NFT Volume Rises as Original Wallets Show Renewed Activity

The NFT market is experiencing a quiet increase in trading volume, with secondary market data suggesting that the activity is being driven by established collectors rather than automated trading bots. Recent observations indicate a shift in market participation, marking a potential departure from the wash-trading and bot-heavy cycles that have characterized the sector in recent months.
NFT volume is quietly creeping back up after months of silence. Not saying we're in a new cycle, but the wallets moving are OG collectors, not bots. That's worth paying attention to. #NFT #Web3
— Ariel N. Vilachá (@flail_tail) June 22, 2026
According to a report by Ariel N. Vilachá, several blue-chip Ethereum profile picture (PFP) collections have seen a rally despite a largely flat broader crypto market. The activity appears concentrated among “OG” (original) wallets—accounts belonging to long-term participants who were active during previous market peaks—rather than the high-frequency trading signatures typically associated with bot operations.
Signs of Organic Recovery
While the broader NFT sector has struggled with liquidity and declining floor prices throughout much of the past year, the current uptick suggests a return of interest from experienced market actors. This segment of the market often prioritizes established “legacy” collections over newer, more speculative releases.
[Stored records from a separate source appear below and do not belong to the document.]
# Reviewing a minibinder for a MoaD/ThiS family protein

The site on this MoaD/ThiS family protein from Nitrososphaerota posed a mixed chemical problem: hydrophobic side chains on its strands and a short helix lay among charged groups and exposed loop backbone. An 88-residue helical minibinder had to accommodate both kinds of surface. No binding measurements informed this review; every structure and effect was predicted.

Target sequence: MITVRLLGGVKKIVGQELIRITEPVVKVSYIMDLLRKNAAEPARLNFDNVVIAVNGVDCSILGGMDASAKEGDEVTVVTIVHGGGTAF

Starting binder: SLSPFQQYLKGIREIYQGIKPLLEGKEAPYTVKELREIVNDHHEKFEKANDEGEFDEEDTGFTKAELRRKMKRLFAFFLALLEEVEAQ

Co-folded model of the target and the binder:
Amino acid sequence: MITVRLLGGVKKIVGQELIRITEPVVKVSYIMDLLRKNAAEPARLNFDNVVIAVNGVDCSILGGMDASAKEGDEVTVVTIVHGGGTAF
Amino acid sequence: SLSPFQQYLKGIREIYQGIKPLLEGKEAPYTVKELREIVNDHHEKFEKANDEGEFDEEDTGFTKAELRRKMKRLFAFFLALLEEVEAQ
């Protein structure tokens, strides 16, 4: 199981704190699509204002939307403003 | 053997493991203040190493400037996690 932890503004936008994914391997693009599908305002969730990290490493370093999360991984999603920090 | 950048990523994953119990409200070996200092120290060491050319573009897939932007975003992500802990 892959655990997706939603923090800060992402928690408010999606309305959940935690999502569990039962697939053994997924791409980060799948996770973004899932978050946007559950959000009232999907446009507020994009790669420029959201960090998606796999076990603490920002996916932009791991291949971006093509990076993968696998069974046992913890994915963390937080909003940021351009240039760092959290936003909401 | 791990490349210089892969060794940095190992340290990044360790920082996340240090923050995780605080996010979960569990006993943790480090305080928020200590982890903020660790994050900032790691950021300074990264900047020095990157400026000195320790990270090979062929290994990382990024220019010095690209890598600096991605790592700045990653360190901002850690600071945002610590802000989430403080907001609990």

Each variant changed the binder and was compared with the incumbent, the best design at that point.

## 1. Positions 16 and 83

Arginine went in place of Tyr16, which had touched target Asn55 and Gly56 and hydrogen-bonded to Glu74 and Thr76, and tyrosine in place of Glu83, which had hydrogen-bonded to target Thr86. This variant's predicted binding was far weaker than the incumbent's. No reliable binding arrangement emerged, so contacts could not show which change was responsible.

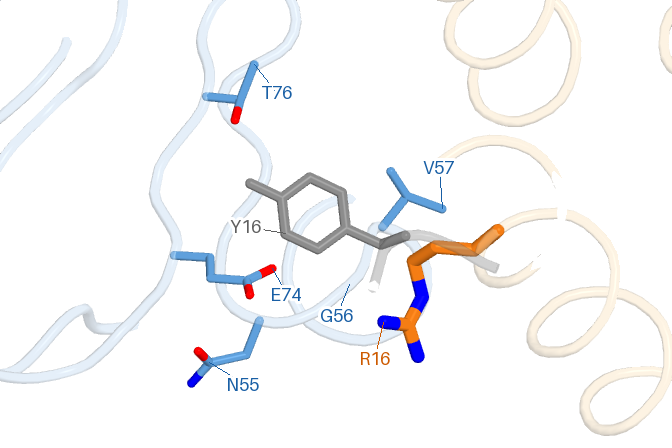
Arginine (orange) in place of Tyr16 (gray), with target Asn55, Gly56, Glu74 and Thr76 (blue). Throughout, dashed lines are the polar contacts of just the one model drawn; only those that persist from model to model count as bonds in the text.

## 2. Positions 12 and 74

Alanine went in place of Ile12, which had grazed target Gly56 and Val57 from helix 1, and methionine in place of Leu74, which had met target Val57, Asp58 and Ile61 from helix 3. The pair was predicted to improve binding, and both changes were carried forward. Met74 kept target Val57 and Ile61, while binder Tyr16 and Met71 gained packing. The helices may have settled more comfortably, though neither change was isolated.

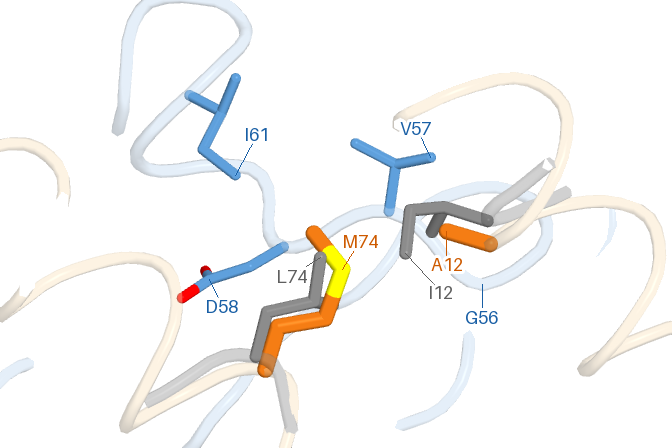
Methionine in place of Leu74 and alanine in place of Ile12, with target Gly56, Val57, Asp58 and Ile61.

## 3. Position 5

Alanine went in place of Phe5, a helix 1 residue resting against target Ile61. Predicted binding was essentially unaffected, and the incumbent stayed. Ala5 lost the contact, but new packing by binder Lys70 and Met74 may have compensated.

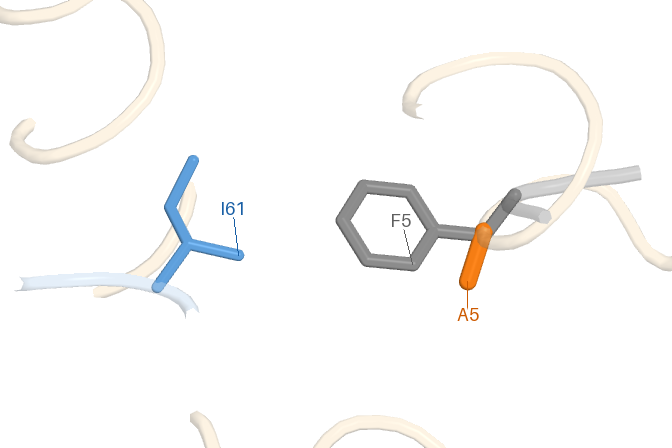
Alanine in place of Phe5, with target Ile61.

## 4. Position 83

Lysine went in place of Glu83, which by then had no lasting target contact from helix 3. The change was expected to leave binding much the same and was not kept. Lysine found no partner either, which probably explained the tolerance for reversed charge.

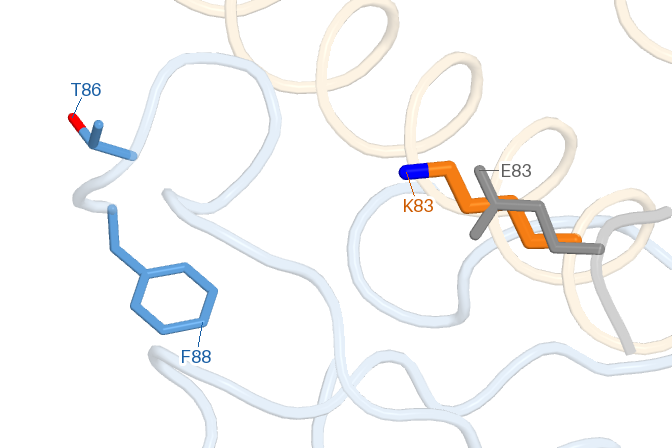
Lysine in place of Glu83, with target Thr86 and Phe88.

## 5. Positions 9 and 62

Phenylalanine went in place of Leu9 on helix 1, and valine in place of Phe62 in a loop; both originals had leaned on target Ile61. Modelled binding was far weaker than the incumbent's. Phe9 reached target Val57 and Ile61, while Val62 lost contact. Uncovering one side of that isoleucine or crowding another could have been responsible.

The available data points to several key characteristics of this trend:
- Reduced Bot Footprint: Analysts have observed that current volume patterns lack the repetitive, high-speed buy-sell cycles used by bots to inflate marketplace metrics.
- Blue-Chip Focus: The recovery is primarily visible in high-tier Ethereum collections, which have served as the historical backbone of the NFT ecosystem.
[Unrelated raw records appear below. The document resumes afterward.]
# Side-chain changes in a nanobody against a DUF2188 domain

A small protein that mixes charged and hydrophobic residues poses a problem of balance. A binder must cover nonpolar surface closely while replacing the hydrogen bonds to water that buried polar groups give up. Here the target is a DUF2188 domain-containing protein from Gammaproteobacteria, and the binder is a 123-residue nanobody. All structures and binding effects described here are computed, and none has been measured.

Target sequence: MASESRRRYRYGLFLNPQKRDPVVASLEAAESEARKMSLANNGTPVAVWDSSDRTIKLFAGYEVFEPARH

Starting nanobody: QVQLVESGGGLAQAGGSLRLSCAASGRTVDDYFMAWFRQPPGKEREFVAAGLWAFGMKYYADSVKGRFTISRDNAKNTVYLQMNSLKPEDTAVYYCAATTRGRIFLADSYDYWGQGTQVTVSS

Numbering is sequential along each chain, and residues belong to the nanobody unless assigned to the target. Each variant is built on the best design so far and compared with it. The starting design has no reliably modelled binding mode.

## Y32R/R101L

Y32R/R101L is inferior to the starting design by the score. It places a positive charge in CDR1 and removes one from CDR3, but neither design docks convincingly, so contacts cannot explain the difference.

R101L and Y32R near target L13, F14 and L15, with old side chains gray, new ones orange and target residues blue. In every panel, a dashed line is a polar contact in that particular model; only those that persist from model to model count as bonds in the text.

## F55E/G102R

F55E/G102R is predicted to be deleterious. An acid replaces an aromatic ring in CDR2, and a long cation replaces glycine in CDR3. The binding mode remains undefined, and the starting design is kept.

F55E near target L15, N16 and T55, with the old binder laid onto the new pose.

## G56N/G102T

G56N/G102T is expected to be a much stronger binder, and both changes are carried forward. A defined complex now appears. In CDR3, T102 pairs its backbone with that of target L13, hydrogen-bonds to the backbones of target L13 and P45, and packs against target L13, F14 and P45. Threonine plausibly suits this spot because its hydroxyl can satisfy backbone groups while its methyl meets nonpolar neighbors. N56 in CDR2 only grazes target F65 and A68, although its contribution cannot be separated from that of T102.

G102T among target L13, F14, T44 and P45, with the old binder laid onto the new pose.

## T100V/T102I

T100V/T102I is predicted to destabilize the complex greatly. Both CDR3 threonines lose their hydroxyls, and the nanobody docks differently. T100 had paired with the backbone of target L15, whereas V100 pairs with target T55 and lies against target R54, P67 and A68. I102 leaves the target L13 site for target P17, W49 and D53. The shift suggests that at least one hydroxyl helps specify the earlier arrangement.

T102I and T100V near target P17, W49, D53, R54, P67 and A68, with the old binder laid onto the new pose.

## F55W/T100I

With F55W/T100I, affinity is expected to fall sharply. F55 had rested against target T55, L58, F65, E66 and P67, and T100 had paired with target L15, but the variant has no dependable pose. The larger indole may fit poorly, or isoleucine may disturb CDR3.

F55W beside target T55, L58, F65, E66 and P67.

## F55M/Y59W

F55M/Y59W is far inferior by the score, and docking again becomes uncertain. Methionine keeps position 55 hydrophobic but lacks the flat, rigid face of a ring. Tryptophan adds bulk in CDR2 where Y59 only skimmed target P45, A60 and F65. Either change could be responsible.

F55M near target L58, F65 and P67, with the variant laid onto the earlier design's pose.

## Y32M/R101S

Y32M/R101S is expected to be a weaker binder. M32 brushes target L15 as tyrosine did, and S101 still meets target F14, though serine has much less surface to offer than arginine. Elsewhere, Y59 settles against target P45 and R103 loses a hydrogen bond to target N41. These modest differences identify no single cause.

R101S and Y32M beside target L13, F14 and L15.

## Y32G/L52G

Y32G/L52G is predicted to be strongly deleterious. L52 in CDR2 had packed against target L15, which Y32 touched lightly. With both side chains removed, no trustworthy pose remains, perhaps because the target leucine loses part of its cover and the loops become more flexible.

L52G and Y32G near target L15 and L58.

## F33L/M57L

- Established Holder Sentiment: The return of original wallets suggests that collectors who remained sidelined during periods of high volatility are beginning to re-engage with the market.
Data Limits and Uncertainty
Despite the visible increase in activity, quantified volume data remains preliminary. The available sources do not yet provide a specific dollar-value increase across the entire sector, nor have they released exhaustive lists of every collection involved in the rally. Furthermore, on-chain wallet labeling—the process of definitively identifying a wallet as a “human collector” versus an “institutional bot”—relies on heuristic analysis and remains an estimate rather than an absolute figure.
The precise scale of this recovery is still being determined. Current findings from industry dashboards indicate that while volumes are rising from their yearly lows, they remain significantly below the record highs seen in 2021 and early 2022. Analysts often note that in the current environment, utility and long-term scarcity are becoming more influential than the pure speculation that drove previous cycles.
Market Context
The shift follows a broader trend where NFT liquidity has been concentrated in a small number of active wallets. While Bitcoin Ordinals and Layer 2 solutions on networks like Base and Polygon have captured attention recently, the reported return of “OG” collectors to the Ethereum mainnet highlights a potential stabilization of the sector’s original foundation.
Whether this activity translates into a sustained market-wide recovery or remains restricted to a few high-end collections is currently unclear. Additional confirmation from broader on-chain analytics firms will be necessary to determine the long-term durability of this trend.